The polymer is water-soluble (highly hydrophilic), non-immunogenic and non-toxic, and resides in the blood circulation well. Thus, it is frequently used as macromolecular carrier for low molecular weight drugs (especially anti-cancer chemotherapeutic agents) to enhance therapeutic efficacy and limit side effects. Poly(HPMA)-drug conjugate preferably accumulates in tumor tissues via the passive-targeting process (or so-called EPR effect). Due to its favorable characteristics, HPMA polymers and copolymers are also commonly used to produce synthetic biocompatible medical materials such as hydrogels.
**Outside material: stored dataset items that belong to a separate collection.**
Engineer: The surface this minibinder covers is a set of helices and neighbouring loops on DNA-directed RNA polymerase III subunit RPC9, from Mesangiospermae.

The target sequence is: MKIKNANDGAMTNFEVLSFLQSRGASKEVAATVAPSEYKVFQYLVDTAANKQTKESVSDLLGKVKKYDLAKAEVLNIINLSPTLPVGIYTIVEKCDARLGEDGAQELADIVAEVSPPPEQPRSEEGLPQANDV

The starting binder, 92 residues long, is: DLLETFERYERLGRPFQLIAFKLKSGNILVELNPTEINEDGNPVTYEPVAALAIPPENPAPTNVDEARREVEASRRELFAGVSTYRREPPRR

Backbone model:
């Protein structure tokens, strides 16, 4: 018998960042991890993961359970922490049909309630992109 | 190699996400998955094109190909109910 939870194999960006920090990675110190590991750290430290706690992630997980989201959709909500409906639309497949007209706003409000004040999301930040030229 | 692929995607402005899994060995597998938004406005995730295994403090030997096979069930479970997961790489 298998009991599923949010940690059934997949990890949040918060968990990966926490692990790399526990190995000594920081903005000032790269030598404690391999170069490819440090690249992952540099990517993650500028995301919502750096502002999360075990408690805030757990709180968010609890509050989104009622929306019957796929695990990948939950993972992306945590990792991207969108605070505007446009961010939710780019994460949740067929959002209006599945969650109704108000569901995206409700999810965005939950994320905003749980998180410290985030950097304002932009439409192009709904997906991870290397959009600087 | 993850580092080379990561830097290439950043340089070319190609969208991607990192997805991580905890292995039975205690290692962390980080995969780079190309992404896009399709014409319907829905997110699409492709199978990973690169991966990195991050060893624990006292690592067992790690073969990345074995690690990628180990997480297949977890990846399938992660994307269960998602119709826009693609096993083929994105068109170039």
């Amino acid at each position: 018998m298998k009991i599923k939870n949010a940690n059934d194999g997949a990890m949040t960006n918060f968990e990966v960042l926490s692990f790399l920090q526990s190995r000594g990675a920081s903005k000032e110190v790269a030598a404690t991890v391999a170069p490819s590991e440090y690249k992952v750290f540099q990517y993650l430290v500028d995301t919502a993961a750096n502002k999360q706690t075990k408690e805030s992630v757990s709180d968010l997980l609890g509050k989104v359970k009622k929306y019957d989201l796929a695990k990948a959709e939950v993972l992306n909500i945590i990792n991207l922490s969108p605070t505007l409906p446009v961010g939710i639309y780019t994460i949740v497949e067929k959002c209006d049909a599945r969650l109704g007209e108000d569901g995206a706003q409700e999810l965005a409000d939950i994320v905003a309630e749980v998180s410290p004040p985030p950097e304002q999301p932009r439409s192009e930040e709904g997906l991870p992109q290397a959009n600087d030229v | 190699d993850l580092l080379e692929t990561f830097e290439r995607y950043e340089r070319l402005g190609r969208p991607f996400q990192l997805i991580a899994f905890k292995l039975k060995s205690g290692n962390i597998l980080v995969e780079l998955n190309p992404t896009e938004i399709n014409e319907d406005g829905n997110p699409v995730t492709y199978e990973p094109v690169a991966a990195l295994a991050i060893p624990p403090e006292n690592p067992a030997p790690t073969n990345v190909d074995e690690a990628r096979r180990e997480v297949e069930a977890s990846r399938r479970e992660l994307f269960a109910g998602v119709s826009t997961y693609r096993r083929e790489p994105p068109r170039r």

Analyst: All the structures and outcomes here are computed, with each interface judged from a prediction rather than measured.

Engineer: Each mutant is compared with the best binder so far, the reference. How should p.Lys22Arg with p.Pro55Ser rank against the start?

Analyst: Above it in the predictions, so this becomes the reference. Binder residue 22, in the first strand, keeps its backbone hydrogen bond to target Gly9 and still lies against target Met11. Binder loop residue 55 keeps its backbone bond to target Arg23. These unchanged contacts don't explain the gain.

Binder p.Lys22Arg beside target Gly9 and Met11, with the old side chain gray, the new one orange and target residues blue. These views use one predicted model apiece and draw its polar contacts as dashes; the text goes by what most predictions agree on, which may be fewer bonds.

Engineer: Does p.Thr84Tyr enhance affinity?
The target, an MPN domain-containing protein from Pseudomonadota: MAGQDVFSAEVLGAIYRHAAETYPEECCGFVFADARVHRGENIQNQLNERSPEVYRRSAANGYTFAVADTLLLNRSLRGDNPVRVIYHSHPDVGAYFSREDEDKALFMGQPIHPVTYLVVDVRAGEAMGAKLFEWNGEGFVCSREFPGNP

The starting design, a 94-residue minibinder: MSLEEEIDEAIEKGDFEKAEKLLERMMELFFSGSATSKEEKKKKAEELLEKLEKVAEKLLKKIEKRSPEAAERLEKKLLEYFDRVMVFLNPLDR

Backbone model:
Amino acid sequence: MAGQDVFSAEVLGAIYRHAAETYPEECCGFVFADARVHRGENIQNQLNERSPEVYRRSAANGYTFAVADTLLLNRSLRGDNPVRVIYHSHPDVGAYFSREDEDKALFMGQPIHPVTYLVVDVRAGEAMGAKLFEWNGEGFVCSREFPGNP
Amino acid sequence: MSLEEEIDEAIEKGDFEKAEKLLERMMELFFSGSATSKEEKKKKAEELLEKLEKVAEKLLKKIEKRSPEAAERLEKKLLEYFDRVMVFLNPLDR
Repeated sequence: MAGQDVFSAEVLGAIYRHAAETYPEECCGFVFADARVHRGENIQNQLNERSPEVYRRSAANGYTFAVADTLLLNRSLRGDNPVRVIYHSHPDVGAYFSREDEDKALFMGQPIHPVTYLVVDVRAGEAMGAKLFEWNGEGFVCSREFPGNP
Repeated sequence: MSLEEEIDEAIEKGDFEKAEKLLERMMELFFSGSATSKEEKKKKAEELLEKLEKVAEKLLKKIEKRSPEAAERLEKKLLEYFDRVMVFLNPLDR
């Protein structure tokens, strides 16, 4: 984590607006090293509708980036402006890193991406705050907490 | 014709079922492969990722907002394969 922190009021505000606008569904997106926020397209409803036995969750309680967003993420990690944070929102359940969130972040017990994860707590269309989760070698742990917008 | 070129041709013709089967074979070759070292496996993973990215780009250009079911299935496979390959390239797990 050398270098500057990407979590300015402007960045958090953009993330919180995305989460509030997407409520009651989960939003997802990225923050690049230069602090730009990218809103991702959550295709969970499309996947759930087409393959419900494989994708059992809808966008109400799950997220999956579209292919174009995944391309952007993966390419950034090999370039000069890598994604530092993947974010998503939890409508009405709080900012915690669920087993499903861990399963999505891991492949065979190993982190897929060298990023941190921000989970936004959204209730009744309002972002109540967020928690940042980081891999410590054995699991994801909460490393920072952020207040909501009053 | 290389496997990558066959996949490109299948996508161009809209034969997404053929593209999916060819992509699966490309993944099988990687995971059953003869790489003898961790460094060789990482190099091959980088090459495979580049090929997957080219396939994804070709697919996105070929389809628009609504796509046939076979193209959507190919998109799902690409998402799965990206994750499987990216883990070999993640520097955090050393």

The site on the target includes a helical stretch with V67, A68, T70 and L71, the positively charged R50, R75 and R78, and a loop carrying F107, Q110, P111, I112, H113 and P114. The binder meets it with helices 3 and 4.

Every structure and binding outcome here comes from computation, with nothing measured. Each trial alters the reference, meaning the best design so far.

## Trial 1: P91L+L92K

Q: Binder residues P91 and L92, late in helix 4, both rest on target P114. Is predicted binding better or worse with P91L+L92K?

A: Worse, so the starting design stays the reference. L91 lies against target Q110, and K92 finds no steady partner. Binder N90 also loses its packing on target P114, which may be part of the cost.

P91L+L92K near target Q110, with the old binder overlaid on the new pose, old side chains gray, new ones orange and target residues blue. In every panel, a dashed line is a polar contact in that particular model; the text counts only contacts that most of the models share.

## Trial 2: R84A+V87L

The development of pHPMA as anti-cancer drug delivery vehicles is initiated by Dr. Jindřich Kopeček and colleagues at the Czech (-oslovak) Academy of Sciences in Prague in the mid-1970s. Prior to this, it was used as a plasma expander. The Kopeček Laboratory designed and developed HPMA copolymer-drug conjugates as a lysosomal delivery vehicle to cancer cells. The concept of using pHPMA as polymeric drug carriers has opened a new perspective in modern pharmaceutical science, and developed into the first polymer-drug conjugate entering clinical trials (i.e. PK1; HPMA copolymer-doxorubicin conjugate).

The HPMA copolymers are also used as a scaffold for iBodies, polymer-based antibody mimetics.